Conclusion
The 21st Avenue business district is especially interesting for a variety of reasons:
- Like other business districts in Paterson, it plays an important role in shaping the character of its neighborhood.
- Its many family-run businesses well illustrate the social and cultural dynamics of such enterprises.
- Most of its businesses offer outstanding examples of the cultural dimensions of work, from the sale of commodities and services associated with a particular ethnic group to business conducted in a particular cultural style to the maintenance of business relationships based on ethnic or regional affiliations.
- Recent trends in the cultural composition of businesses along the avenue reflect a transformation of the neighborhood and, to a certain extent, the city — a transition from European-American cultural dominance to Hispanic cultural dominance.
- A few manufacturing businesses, such as Garden State Cutting and Watson Machine International, illustrate a simultaneopus connection to manufacturing industries important in Paterson's past and to the latest features of the emergent global marketplace.
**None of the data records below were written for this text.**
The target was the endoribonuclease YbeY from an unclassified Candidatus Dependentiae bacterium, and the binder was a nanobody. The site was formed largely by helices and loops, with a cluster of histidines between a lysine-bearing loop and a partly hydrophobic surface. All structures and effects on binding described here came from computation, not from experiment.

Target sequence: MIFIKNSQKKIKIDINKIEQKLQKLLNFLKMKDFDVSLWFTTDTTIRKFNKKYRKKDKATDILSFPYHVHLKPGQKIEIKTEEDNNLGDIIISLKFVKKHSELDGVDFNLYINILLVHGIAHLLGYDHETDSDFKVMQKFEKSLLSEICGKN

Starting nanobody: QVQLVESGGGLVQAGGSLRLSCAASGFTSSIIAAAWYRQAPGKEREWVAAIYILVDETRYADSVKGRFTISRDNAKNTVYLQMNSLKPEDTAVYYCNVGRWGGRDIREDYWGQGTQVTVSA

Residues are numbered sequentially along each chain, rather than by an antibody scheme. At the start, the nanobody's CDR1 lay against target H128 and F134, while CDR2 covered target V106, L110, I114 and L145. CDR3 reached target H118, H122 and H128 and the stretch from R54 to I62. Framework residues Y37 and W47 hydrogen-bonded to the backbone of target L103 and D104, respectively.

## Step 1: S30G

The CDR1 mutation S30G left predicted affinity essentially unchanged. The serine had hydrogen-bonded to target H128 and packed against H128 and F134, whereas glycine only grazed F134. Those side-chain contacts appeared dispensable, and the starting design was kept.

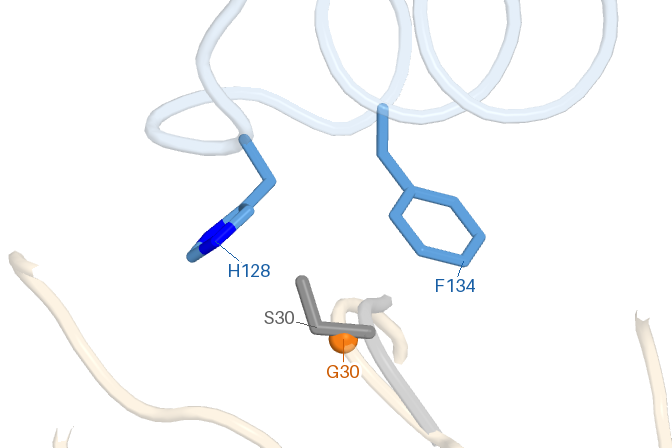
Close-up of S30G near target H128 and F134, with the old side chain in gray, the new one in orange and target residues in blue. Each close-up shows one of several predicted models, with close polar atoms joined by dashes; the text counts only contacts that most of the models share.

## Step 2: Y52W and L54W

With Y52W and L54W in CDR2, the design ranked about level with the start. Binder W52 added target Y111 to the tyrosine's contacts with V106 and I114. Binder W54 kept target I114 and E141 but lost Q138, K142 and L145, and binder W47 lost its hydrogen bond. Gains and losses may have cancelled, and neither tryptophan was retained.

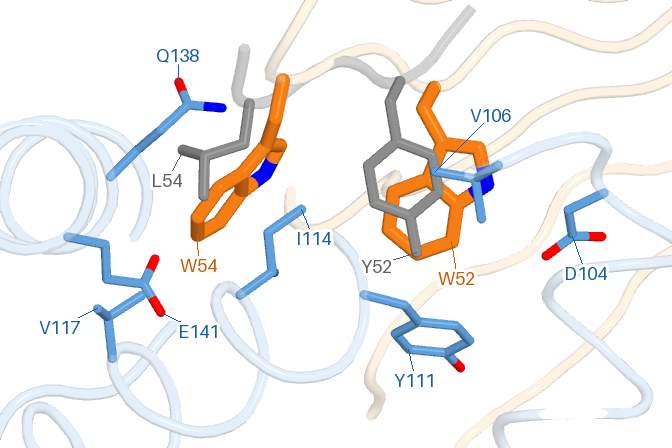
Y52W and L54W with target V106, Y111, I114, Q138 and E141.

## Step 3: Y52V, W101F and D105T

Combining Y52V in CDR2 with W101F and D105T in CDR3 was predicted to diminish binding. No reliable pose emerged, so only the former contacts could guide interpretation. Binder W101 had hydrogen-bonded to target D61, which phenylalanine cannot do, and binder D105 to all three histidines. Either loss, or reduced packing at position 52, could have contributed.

Finally, then, the 21st Avenue business strip (and the surrounding neighborhood) merits attention because it is a place of conjunction. Here old industry (such as the Joseph Teshon, Inc., weaving mill) and new industry (such as Garden State Cutting Company) meet. The old neighborhood and the new highway (Route 80) intersect. Old industries (such as garment manufacturing and machine fabrication) adapt to a new economic order. Merchants from an established cultural community (Italians) and those from newer communities (Hispanics) do business. And traditions (such as the San Rocco procession and the Puerto Rican national day parade) symbolically claim territory.